Tonnara di Scopello, Zingaro Nature Reserve
Nature lovers will enjoy the tonnara di Scopello hidden in the pristine Zingaro natural reserve. Tiny reddish stone apartments, part of the abandoned tuna factory, rise in front of mesmerizing sea stacks and boast a private porch-dock. From their beds guests can dive right into the blue water and go for a relaxing morning swim. The only catch being that as a tourist hotspot for snorkelers and sunbathers the place tends to get overcrowded.
I Pretti Resort, on the island of Favignana
I personally once slept in an extravagant sardines storage building on the island of Favignana, renowned for its tuna delicacies even though the tonnara has long been shut and turned into a museum. I Pretti Resort, once part of the tuna factory, lives up to its name: it’s been restyled into an elegant hotel shaped like a horseshoe.

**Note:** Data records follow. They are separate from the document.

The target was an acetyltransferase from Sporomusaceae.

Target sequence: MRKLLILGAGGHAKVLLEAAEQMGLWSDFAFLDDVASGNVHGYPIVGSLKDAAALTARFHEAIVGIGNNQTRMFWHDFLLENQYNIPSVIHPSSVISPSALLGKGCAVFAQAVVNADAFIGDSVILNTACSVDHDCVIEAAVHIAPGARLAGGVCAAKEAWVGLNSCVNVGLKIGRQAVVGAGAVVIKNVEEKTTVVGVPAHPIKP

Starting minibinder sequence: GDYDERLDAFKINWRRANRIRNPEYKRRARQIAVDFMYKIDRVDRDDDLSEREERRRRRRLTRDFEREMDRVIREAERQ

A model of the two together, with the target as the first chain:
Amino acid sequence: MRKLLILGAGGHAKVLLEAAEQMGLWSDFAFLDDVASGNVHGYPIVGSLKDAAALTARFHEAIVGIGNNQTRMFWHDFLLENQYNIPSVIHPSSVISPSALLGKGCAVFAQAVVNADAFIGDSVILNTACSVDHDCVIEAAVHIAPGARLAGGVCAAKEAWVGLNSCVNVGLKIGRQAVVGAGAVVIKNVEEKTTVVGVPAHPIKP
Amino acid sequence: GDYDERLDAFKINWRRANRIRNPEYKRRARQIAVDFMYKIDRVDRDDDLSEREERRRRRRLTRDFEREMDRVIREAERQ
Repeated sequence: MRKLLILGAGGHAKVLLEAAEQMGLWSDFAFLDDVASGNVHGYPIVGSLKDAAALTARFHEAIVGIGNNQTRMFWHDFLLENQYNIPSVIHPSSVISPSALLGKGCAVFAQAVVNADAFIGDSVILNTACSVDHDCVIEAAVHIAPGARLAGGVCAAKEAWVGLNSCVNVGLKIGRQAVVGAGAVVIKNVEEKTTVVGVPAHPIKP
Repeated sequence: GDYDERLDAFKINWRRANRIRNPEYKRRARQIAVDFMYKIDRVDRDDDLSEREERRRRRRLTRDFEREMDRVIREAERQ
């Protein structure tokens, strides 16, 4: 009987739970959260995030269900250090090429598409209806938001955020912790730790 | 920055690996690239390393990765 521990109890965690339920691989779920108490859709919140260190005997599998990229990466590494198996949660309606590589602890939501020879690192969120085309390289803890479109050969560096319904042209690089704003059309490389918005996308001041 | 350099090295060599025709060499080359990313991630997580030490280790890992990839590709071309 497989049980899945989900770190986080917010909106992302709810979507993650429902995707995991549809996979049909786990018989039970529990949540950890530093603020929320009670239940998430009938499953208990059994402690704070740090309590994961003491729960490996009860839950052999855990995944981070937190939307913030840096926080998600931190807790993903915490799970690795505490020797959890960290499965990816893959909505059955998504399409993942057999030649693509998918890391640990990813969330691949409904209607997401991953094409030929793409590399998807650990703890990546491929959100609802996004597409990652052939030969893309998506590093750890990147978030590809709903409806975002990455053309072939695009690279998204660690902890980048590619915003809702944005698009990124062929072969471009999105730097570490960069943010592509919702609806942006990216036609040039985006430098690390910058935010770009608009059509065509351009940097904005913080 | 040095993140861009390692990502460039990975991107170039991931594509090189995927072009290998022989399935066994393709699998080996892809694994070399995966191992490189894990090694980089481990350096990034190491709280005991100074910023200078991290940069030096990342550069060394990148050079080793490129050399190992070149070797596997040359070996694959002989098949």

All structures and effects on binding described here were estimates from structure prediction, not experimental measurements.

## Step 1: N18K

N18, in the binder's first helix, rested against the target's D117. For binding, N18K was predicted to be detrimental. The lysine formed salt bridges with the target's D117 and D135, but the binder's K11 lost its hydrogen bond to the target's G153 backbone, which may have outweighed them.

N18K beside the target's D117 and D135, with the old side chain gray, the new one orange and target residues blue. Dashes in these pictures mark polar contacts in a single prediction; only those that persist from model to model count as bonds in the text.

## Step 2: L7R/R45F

Inside I Pretti Resort, Egadi archipelago
Each suite, where the poor sardines were cleaned and canned, has a private entrance and faces the internal garden where breakfast is served. While savoring a mouthwatering ricotta cassatella pastry you can admire the view of the mythological Egadi archipelago. The suites have ornate wooden beds with linen sheets and an equipped kitchenette. Luxuries no tuna fisherman could ever have dreamt.